[Records drawn from a dataset]
---+---
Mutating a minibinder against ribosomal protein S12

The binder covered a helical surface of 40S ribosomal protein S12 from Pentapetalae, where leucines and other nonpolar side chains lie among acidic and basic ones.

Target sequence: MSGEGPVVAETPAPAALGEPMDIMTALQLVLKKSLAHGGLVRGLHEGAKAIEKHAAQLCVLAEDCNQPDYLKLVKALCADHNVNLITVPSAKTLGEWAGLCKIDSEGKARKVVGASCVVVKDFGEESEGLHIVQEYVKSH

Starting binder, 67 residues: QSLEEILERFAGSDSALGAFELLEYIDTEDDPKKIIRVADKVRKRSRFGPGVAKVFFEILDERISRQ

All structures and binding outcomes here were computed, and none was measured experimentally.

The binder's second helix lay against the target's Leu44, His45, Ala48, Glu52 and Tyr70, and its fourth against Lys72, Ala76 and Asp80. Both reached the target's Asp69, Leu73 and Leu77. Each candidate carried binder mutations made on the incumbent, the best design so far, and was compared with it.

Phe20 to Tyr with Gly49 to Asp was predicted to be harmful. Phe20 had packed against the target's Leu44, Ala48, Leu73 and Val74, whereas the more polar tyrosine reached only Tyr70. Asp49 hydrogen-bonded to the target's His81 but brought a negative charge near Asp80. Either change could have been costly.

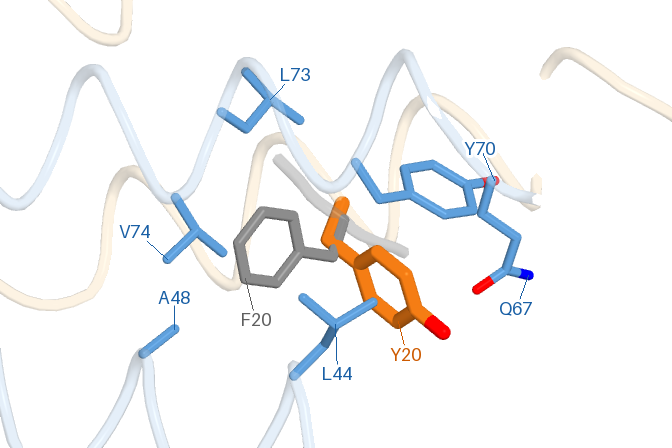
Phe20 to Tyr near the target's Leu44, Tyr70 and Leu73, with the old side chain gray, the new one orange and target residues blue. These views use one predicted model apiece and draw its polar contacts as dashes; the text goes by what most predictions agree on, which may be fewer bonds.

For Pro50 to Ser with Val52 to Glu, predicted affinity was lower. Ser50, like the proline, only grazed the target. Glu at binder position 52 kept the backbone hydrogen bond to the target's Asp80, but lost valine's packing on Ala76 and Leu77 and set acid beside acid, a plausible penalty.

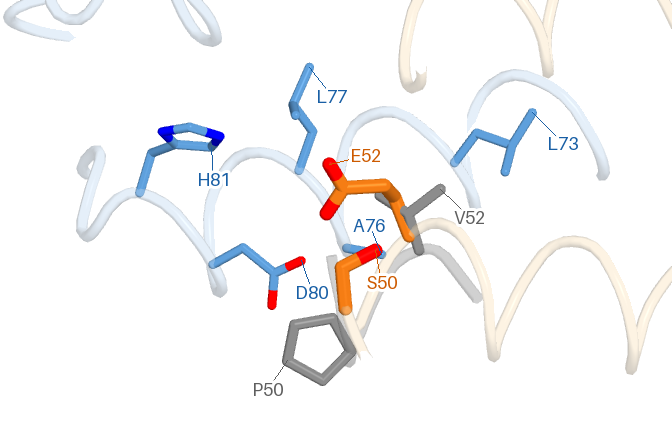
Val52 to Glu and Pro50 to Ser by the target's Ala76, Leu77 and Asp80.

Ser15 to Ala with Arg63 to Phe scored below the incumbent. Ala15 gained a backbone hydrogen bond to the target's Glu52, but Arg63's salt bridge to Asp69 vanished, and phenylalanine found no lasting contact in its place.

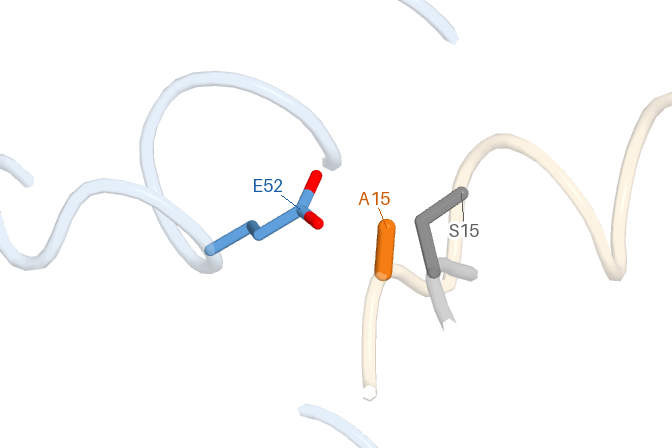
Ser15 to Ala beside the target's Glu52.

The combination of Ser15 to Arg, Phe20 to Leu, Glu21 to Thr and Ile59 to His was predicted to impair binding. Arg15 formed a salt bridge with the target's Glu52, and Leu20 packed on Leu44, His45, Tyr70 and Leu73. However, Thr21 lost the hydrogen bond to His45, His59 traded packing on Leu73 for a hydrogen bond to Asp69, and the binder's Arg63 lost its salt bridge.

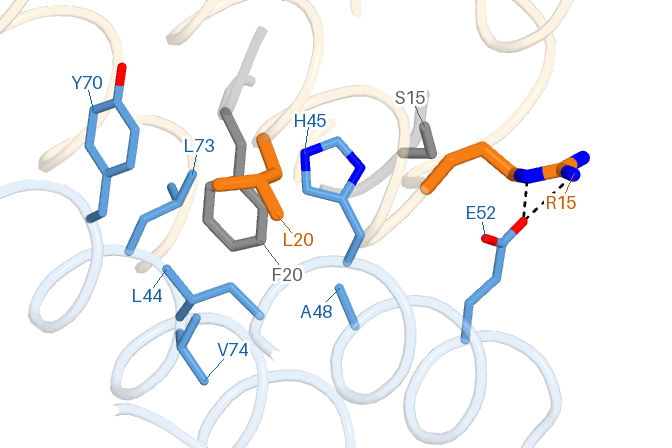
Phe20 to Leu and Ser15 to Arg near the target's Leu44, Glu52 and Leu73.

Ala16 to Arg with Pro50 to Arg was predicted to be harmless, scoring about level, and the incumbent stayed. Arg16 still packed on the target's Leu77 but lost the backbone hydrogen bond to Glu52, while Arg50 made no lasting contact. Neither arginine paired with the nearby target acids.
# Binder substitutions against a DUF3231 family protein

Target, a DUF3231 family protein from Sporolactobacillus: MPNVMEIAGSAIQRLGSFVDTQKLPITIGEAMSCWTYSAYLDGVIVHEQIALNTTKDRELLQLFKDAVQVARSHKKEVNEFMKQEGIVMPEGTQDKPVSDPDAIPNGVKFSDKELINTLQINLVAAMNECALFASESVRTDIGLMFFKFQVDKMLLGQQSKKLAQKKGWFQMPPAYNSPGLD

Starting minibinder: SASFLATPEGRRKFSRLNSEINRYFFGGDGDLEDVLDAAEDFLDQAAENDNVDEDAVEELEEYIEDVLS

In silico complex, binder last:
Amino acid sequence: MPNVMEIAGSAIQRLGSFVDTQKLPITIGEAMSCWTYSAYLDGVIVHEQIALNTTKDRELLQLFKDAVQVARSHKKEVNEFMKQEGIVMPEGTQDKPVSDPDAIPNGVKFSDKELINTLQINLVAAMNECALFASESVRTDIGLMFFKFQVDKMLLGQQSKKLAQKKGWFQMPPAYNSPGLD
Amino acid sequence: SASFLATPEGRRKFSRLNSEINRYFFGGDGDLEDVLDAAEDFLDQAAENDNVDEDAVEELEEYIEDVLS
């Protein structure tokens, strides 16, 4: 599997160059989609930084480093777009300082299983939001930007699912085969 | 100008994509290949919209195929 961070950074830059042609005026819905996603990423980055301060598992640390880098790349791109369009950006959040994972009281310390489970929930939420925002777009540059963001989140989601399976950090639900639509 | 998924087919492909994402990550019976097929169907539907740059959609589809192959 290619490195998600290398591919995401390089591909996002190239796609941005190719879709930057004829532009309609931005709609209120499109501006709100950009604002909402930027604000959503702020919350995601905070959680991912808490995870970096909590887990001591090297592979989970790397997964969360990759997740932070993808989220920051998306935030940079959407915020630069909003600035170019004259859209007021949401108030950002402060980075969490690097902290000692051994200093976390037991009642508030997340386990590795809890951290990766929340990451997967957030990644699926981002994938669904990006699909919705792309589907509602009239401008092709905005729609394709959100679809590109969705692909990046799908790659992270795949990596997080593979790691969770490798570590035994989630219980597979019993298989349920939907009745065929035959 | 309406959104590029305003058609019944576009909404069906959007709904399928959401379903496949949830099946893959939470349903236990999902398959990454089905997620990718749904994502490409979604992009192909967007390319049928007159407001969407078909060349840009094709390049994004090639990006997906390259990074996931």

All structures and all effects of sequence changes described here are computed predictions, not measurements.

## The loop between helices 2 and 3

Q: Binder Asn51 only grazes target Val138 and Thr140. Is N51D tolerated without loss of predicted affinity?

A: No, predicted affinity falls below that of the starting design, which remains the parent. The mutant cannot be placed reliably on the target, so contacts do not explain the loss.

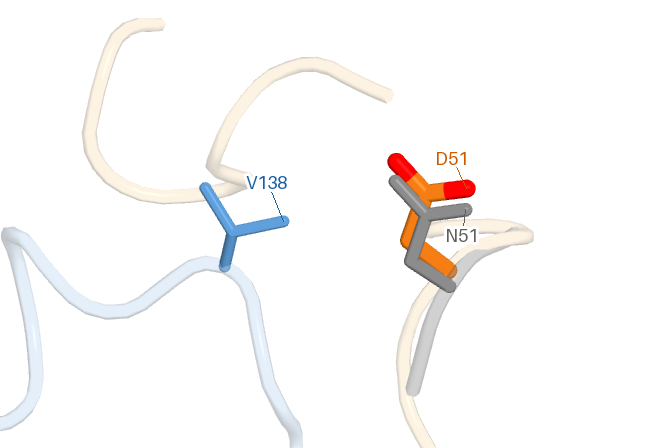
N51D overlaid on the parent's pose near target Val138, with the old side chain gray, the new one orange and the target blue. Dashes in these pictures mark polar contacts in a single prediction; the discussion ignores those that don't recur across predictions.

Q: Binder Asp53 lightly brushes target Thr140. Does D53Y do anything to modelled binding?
---+---
*WHAT THE EXERCISE ASKS*. Return, exactly as they stand, the lines above from the one with "Phe20 to Tyr with" to the one with "Phe20 to Tyr near", omitting any pictures among them.

*WRITTEN ANSWER*.
Phe20 to Tyr with Gly49 to Asp was predicted to be harmful. Phe20 had packed against the target's Leu44, Ala48, Leu73 and Val74, whereas the more polar tyrosine reached only Tyr70. Asp49 hydrogen-bonded to the target's His81 but brought a negative charge near Asp80. Either change could have been costly.

Phe20 to Tyr near the target's Leu44, Tyr70 and Leu73, with the old side chain gray, the new one orange and target residues blue. These views use one predicted model apiece and draw its polar contacts as dashes; the text goes by what most predictions agree on, which may be fewer bonds.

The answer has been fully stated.